Let R be a relation from the set A to the set B, then: Prove that Ran (R)=Dom (R-1 ).

Let's recall some definitions.

1) Let A and B be sets. A relation from A to B is a subset R ⊆ A x B of the cartesian product. That is to say, R consists of ordered pairs (a, b) where a ∈ A and b ∈ B.

2) Let R be a relation from A to B. The domain of R is the subset dom(R) ⊆ A consisting of all those a ∈ A for which there exists some b ∈ B with (a, b) ∈ R.

3) Let R be a relation from A to B. The range of R is the subset ran(R) ⊆ B consisting of all those b ∈ B for which there exists some a ∈ A with (a, b) ∈ R.

4) Let R be a relation from A to B. The inverse of R is the relation R^-1 from B to A consisting of all those pairs (b, a) for which (a, b) ∈ R.

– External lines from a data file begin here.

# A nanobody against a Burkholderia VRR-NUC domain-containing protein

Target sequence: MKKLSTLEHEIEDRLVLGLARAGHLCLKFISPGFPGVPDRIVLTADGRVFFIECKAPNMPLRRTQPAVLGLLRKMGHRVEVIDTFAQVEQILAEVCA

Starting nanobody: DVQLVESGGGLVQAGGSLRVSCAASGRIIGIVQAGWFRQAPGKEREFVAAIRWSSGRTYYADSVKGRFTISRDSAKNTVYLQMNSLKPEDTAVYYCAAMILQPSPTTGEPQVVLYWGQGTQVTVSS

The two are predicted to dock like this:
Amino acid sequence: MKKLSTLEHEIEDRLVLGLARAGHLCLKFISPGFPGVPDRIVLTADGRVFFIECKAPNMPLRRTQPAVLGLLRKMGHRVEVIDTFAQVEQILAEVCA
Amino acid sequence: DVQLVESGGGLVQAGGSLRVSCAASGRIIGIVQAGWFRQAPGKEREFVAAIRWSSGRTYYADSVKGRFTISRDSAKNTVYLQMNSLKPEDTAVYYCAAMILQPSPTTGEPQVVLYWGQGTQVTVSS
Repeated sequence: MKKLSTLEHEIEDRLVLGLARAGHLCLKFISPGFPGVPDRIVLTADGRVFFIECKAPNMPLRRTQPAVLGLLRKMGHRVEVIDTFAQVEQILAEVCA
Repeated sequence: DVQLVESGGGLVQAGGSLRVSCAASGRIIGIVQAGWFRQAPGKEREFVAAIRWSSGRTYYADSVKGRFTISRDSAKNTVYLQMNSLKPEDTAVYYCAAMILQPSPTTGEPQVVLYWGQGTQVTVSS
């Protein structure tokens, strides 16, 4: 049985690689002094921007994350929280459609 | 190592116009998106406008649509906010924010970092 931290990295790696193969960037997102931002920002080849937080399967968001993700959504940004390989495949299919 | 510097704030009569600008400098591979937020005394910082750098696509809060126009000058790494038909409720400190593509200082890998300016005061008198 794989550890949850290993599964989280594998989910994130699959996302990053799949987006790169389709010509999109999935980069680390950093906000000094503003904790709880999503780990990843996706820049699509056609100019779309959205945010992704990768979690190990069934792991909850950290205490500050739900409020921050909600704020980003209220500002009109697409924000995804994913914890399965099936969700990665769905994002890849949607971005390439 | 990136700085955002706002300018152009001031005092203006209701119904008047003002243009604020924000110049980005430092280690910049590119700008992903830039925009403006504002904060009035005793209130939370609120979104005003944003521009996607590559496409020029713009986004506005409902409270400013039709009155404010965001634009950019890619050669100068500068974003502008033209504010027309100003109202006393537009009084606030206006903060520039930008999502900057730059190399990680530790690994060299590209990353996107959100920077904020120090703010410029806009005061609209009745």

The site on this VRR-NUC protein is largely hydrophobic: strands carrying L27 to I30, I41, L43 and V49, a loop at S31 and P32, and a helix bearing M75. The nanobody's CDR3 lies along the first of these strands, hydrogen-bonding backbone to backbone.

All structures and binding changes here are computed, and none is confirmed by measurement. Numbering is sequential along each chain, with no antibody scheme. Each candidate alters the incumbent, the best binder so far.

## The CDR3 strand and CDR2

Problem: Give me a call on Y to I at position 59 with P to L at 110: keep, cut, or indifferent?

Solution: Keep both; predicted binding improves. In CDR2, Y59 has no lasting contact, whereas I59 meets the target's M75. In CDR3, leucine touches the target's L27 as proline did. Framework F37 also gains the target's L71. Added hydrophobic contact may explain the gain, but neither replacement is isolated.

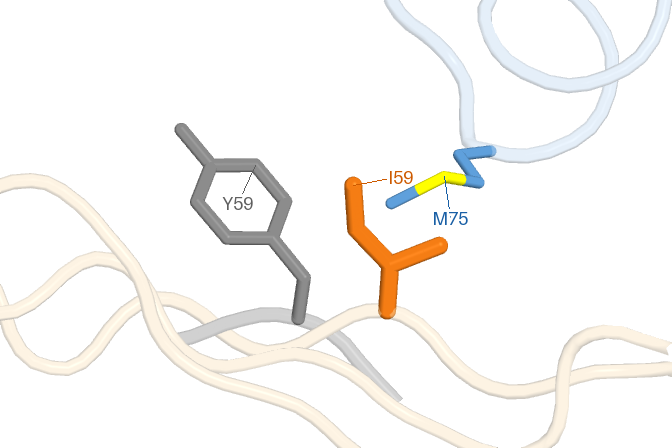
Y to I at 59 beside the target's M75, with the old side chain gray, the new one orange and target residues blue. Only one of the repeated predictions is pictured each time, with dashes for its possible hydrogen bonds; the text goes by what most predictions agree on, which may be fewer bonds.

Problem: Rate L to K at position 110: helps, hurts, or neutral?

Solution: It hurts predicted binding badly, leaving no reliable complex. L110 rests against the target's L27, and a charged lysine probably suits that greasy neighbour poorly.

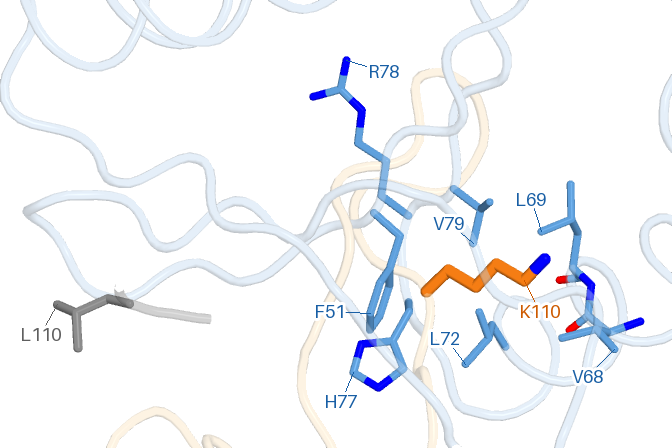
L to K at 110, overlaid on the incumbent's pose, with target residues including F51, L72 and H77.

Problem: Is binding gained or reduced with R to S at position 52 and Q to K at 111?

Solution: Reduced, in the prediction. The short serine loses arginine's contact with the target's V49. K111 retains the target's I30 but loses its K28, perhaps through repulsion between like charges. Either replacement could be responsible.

Now, to answer your question, we need to prove that ran(R) ⊆ dom(R^-1) and dom(R^-1) ⊆ ran(R). To show the first inclusion, let b ∈ ran(R). By definition of the range, there exists some a ∈ A such that (a, b) ∈ R. Thus the pair (b, a) ∈ R^-1, and so a is a witness to the fact that b ∈ dom(R^-1). To show the second inclusion, we work backwards: let b ∈ dom(R^-1). By definition of the domain, there is some a ∈ A for which (b, a) ∈ R^-1. By definition of the inverse relation, this means that (a, b) ∈ R, and so b ∈ ran(R).

Since we have shown two mutual inclusions, we must conclude that the two sets are equal.